**Task details**
Say how many lines of the material include "regulator". Give the number without any other text.

**Input for this task**
Start of Block

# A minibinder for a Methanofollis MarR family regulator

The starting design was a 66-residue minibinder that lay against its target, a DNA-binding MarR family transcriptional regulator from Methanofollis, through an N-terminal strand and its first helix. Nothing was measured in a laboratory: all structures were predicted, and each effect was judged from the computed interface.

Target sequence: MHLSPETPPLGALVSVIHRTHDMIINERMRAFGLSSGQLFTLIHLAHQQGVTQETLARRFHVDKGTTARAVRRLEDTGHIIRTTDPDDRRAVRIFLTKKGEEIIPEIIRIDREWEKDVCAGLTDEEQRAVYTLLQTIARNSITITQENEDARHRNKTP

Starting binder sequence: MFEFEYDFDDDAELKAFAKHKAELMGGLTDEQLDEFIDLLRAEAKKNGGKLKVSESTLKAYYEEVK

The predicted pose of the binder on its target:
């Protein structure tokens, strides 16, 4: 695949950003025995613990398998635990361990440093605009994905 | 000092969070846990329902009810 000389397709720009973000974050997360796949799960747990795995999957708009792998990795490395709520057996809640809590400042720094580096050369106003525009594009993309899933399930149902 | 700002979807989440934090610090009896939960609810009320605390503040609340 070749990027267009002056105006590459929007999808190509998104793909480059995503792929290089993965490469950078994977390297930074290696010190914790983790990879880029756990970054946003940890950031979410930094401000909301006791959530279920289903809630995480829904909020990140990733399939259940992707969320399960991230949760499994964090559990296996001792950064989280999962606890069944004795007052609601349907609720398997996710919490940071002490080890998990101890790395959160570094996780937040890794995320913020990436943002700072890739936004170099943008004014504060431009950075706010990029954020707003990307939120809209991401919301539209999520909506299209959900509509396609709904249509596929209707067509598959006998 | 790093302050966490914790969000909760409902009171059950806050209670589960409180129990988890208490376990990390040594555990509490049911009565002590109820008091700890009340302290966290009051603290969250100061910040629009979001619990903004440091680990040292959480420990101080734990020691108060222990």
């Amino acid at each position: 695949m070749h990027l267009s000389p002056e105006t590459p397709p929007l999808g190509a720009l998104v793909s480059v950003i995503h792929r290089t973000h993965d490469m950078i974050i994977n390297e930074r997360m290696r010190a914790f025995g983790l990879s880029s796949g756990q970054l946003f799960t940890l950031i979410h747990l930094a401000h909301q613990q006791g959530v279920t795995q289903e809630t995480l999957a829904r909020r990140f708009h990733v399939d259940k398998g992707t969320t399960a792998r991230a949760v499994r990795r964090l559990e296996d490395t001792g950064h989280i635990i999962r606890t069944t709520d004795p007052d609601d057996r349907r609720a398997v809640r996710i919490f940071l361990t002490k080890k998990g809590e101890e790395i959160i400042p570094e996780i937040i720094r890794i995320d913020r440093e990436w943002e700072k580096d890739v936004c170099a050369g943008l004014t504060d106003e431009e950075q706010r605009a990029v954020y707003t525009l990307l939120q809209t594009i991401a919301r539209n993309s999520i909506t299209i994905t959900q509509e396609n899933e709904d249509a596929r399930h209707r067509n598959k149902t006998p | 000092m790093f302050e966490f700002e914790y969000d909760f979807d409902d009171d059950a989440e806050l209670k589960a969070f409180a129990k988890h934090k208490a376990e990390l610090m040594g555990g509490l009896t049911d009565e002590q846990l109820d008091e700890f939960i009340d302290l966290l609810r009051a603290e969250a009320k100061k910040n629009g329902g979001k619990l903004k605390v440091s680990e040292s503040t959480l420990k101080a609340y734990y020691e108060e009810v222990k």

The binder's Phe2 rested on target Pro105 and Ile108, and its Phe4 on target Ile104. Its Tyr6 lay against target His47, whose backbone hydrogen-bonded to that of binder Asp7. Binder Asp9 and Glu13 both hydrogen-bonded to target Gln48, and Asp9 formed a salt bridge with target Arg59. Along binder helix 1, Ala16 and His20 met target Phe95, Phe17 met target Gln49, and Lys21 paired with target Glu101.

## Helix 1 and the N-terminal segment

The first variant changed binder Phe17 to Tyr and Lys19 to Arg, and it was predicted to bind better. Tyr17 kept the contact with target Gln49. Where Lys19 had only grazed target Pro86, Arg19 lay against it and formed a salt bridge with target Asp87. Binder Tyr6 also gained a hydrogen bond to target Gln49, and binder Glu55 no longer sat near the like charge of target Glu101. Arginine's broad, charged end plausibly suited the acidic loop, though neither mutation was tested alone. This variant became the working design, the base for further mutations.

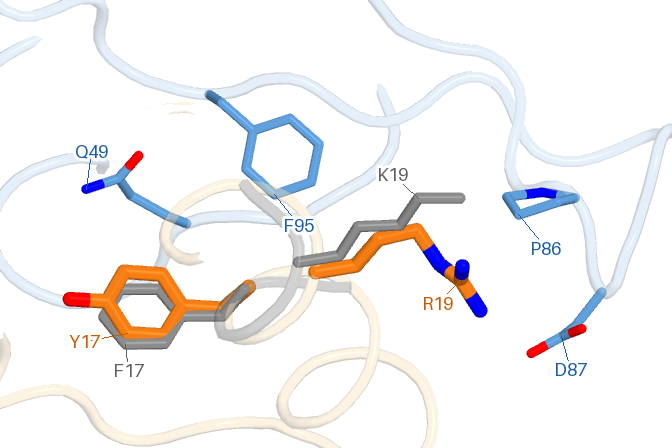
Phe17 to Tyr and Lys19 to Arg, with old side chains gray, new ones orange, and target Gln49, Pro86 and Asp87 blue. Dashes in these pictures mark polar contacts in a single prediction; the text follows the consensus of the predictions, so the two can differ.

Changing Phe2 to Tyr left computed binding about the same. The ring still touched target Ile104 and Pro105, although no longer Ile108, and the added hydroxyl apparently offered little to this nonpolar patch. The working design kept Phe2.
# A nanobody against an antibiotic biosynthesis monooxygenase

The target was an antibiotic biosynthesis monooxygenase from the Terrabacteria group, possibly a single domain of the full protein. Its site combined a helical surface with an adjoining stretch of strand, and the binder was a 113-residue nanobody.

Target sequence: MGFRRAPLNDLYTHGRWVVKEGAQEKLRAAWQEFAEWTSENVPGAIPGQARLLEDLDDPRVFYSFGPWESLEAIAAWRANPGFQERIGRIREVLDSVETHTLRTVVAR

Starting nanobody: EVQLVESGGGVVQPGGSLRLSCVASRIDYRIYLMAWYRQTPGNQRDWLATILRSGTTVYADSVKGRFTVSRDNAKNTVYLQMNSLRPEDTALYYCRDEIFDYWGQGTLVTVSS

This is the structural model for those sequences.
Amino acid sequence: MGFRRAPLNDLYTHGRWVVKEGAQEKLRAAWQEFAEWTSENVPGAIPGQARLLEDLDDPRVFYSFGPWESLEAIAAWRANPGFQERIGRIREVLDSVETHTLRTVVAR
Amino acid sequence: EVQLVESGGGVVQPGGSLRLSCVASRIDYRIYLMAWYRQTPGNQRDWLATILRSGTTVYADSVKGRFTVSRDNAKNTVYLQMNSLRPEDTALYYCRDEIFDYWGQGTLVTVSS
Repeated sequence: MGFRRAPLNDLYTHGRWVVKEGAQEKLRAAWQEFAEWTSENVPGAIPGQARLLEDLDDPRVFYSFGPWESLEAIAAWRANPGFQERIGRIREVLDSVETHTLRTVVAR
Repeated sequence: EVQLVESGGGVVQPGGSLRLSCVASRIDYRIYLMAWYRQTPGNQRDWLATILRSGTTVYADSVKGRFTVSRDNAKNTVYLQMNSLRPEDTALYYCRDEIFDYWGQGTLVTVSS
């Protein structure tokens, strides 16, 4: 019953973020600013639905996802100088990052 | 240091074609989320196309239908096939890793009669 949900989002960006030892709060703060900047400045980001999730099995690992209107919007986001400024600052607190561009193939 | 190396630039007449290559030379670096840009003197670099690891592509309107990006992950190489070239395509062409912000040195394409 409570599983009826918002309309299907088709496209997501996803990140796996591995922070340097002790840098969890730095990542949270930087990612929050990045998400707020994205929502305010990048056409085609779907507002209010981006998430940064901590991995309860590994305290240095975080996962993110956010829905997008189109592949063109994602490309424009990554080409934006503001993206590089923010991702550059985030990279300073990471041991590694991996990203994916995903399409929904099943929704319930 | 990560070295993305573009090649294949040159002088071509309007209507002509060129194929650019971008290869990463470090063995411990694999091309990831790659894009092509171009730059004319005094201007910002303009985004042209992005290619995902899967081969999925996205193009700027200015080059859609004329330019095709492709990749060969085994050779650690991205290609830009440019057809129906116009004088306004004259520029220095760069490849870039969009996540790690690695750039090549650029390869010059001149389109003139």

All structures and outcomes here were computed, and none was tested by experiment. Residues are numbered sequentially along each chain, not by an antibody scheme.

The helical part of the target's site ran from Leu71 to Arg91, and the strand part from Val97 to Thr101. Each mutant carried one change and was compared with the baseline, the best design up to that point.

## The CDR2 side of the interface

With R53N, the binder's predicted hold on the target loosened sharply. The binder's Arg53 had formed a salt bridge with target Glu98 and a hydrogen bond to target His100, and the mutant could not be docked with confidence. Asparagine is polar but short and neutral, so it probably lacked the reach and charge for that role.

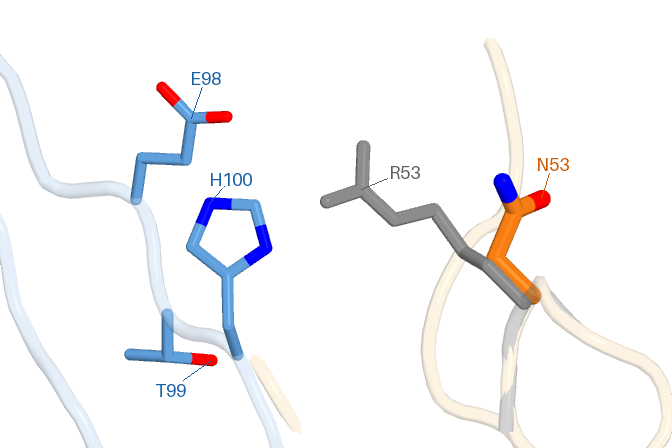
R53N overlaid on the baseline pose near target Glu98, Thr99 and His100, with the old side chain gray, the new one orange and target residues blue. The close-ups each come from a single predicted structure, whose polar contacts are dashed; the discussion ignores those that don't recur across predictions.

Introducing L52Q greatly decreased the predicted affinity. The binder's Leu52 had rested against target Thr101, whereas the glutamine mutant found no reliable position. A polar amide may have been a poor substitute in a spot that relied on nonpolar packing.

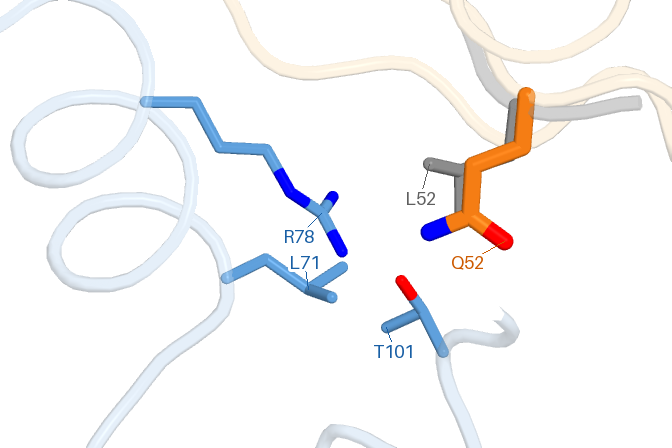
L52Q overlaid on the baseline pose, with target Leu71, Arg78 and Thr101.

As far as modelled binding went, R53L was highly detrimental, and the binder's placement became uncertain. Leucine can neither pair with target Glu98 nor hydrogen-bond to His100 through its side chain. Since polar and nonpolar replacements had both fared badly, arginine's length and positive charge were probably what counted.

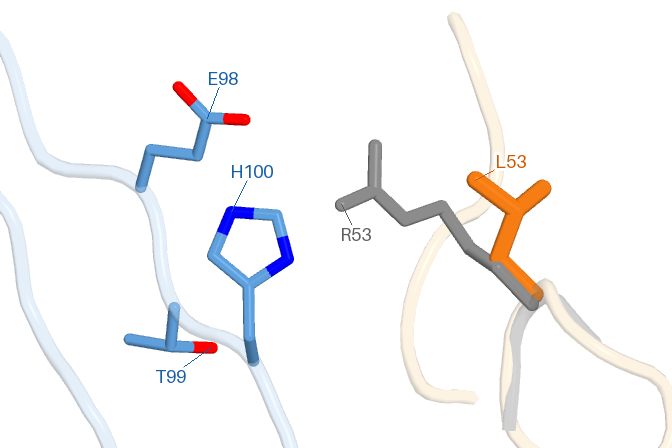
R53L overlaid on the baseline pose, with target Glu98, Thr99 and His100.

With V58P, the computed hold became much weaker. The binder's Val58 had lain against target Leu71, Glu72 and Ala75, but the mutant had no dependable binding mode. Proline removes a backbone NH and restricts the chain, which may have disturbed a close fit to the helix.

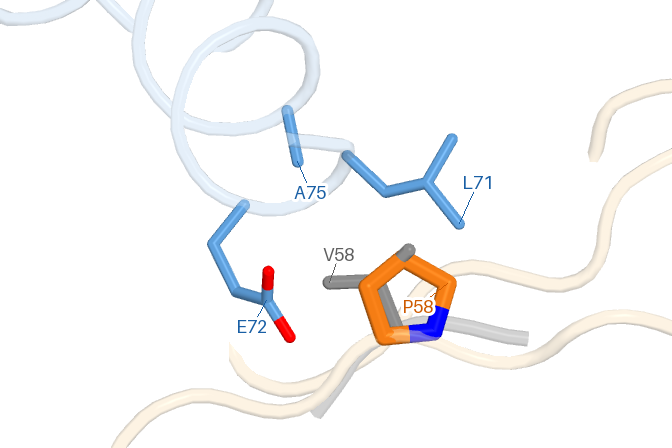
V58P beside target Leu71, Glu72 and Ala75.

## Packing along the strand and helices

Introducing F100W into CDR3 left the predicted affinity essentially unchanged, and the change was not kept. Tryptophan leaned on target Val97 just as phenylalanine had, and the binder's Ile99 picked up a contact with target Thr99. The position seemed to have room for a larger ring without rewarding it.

End of Block

**Exercise result**
2